5. Durant les trois décennies passées, la logique comme les mesures prises concrètement dans le combat du peuple arménien pour sa liberté et le processus de consolidation de notre souveraineté se basaient aussi bien sur la mobilisation du potentiel national que sur une appréciation objective de l’appui politique de nos amis et alliés. Tenant compte de l’expérience positive du passé, nous considérons que la manifestation de l’union nationale reste le meilleur moyen nous permettant de relever les lourds défis auxquels le peuple arménien est confronté aujourd’hui. Nous avons toujours été extrêmement sensibles au soutien continu de la République d’Arménie et de son peuple à la République d’Artsakh, sans lequel nous n’aurions jamais connu les nombreuses victoires du passé. Aussi, la préservation et le renforcement de la triple union Arménie-Artsakh-Diaspora ne peut avoir d’alternative. Les intérêts nationaux exigent qu’indépendamment de tout contexte, la mère Arménie doit rester aux côtés de l’Artsakh en toutes entreprises, surtout s’agissant des garanties de sécurité du peuple d’Artsakh et de la reconnaissance internationale de son droit à l’autodétermination.
6. Il est indéniable que l’avenir de l’Artsakh appartient à tout le peuple arménien, et les intérêts de l’Arménie et de l’Artsakh doivent être appréhendés comme un ensemble indivisible. Compte tenu notamment du contexte après-guerre et des défis actuels, nous soulignons que tant que la République d’Artsakh n’est pas entièrement intégrée au processus international de règlement du conflit comme principale partie au conflit, la République d’Arménie est engagée et mandatée à représenter et à défendre les droits et les intérêts du peuple d’Artsakh sur la scène internationale.
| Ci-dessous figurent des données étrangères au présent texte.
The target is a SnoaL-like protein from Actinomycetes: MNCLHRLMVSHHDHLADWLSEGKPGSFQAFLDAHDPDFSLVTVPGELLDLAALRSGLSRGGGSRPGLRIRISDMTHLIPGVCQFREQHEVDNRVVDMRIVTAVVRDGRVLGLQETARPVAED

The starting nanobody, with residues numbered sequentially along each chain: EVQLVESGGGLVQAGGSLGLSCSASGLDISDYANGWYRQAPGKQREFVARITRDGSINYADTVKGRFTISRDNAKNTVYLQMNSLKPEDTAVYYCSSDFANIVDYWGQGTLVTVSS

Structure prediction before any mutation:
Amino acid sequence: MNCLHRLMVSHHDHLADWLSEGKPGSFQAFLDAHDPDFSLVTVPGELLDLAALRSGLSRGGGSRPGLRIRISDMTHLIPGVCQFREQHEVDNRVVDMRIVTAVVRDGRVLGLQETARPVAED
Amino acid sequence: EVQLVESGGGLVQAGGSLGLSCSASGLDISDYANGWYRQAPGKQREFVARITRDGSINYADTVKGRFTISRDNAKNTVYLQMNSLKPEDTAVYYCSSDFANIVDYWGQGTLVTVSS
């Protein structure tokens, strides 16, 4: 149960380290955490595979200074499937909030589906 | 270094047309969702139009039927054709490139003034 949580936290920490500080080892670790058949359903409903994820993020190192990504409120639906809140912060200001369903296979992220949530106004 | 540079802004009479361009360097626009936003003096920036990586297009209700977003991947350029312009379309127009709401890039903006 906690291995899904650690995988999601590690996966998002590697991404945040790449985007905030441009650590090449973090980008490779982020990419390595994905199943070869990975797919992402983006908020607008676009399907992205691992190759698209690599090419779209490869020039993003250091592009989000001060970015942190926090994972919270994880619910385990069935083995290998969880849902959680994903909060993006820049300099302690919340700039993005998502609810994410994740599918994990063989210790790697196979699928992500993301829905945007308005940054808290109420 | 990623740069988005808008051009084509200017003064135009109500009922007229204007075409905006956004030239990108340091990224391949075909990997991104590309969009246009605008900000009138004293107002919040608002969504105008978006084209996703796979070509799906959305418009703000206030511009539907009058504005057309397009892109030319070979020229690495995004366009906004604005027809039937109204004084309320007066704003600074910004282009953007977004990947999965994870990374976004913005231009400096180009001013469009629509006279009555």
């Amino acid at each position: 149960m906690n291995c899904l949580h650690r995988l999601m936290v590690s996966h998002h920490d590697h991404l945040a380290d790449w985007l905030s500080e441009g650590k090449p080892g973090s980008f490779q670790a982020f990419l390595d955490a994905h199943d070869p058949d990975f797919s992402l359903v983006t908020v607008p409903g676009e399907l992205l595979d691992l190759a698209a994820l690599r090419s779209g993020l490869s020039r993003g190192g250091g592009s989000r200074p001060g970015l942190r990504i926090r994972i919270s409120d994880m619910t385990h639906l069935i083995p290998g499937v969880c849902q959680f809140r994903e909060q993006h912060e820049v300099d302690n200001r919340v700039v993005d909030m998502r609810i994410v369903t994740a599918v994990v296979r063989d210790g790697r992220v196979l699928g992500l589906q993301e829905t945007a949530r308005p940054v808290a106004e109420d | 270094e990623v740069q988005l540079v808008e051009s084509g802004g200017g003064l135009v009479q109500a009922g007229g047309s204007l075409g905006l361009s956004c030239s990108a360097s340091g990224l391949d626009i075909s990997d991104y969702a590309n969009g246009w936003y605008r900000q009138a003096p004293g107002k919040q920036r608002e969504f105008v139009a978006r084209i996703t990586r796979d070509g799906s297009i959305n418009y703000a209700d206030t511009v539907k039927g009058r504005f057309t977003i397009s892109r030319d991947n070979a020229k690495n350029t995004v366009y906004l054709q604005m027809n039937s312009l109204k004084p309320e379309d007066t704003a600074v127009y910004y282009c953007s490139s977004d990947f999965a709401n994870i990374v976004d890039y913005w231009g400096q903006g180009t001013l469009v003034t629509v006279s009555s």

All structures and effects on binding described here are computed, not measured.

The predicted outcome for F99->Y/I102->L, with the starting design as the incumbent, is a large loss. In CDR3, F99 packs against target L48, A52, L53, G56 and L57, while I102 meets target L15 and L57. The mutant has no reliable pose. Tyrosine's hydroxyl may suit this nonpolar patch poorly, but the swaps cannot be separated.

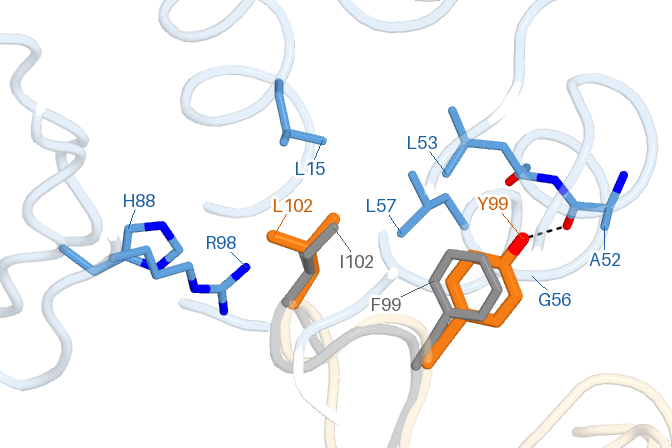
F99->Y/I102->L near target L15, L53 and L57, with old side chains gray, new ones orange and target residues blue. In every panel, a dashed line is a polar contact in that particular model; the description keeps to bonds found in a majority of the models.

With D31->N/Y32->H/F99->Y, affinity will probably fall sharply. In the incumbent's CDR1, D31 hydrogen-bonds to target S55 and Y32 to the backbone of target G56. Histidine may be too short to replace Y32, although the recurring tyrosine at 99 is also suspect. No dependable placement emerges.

Ces obligations et ce mandat sont consacrés par de nombreux documents internes comme internationaux, dont ceux de l’OSCE ainsi que la déclaration tripartite du 9 novembre 2020. Aussi, sommes-nous prêts à mener des négociations avec l’Azerbaïdjan pour le règlement du conflit, sous réserve de rétablissement du format complet des négociations où la République d’Artsakh est reconnue comme partie de plein droit.
Les autorités de la République d’Artsakh continueront à suivre très attentivement les développements dans le monde et dans notre région et prendront les mesures adaptées pour la gestion des risques qui en découlent ».